**Data records**.
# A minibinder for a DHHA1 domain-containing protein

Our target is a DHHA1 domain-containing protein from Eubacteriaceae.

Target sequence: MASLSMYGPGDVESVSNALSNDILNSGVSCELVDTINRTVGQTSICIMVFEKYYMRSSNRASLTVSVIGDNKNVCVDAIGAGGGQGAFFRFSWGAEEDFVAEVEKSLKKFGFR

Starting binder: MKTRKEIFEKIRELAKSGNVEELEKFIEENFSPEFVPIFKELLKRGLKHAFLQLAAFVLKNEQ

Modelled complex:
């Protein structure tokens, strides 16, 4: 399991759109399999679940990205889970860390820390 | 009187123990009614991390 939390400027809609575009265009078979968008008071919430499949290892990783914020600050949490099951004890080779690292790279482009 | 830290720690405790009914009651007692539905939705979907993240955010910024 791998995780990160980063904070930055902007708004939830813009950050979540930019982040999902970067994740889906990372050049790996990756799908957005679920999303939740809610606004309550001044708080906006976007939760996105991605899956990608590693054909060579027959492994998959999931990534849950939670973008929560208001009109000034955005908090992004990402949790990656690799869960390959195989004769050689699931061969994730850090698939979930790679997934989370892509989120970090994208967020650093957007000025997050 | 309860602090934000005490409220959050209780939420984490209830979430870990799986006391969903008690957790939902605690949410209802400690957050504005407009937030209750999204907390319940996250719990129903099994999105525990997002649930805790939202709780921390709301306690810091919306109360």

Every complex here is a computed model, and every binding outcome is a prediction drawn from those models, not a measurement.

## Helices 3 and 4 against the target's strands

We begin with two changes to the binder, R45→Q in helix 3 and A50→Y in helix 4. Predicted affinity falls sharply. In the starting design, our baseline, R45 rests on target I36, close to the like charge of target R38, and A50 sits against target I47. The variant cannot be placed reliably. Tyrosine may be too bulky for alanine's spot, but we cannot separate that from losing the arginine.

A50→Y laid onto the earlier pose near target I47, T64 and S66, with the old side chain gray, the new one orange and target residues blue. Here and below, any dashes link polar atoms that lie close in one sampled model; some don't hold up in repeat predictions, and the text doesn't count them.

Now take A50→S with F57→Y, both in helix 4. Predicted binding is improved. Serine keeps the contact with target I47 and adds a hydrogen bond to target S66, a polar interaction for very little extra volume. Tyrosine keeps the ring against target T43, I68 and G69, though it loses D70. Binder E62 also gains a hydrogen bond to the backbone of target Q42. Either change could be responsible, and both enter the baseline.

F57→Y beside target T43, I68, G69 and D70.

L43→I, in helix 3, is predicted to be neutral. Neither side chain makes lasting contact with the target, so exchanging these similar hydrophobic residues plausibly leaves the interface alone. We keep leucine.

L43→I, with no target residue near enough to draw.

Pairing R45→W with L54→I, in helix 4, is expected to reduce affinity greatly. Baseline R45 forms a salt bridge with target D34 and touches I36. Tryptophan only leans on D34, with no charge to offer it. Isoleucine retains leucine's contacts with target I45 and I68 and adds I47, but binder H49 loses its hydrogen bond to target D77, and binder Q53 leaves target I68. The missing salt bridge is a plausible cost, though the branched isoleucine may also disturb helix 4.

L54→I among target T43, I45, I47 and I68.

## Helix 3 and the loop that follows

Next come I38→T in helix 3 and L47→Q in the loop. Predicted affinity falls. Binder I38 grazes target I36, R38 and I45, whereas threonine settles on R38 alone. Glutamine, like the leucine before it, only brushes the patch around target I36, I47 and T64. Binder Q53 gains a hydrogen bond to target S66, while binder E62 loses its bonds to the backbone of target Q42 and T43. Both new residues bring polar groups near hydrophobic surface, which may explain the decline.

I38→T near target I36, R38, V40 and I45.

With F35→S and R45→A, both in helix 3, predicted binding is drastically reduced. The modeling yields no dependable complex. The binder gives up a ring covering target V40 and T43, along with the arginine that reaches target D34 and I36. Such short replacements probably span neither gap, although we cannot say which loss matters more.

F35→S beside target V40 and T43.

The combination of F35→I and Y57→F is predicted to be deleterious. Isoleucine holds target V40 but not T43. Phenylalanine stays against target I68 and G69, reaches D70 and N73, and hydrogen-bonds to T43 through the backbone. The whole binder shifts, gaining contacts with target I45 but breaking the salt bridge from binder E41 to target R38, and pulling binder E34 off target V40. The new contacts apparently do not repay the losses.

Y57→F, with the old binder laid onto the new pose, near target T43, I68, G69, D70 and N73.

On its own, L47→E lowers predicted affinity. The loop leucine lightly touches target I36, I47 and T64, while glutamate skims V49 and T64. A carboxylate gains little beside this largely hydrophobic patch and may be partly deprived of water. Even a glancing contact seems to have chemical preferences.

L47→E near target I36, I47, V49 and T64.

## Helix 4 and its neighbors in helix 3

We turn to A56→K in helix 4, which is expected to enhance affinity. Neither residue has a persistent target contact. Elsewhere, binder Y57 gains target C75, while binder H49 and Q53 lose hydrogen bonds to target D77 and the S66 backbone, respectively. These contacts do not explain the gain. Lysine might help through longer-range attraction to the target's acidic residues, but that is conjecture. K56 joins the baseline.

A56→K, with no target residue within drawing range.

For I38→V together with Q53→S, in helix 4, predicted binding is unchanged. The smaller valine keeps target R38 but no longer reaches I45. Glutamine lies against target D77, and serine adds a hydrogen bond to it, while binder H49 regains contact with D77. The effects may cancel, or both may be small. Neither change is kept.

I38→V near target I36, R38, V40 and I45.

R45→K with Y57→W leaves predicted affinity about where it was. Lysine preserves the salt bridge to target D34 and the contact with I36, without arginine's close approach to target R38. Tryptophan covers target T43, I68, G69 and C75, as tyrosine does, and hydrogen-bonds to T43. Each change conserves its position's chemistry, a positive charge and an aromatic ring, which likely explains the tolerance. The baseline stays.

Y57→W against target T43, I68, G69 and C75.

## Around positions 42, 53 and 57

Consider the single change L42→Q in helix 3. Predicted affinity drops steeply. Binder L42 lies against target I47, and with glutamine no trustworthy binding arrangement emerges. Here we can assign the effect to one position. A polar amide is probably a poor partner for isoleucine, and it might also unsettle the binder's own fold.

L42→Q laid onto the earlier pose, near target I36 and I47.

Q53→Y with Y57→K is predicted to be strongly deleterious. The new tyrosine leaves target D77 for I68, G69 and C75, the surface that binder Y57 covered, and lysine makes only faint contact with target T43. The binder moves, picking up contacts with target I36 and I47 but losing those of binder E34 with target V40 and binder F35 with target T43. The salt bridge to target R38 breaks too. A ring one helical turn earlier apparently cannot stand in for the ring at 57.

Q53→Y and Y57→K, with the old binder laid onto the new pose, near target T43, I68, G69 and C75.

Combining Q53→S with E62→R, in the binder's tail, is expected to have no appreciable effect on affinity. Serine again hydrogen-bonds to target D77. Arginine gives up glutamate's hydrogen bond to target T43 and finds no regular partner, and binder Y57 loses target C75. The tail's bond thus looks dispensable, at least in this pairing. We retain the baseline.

**PROBLEM**.
Task for the records above: copy every line in which the word "containing" occurs.

**EXERCISE SOLUTION**.
# A minibinder for a DHHA1 domain-containing protein
Our target is a DHHA1 domain-containing protein from Eubacteriaceae.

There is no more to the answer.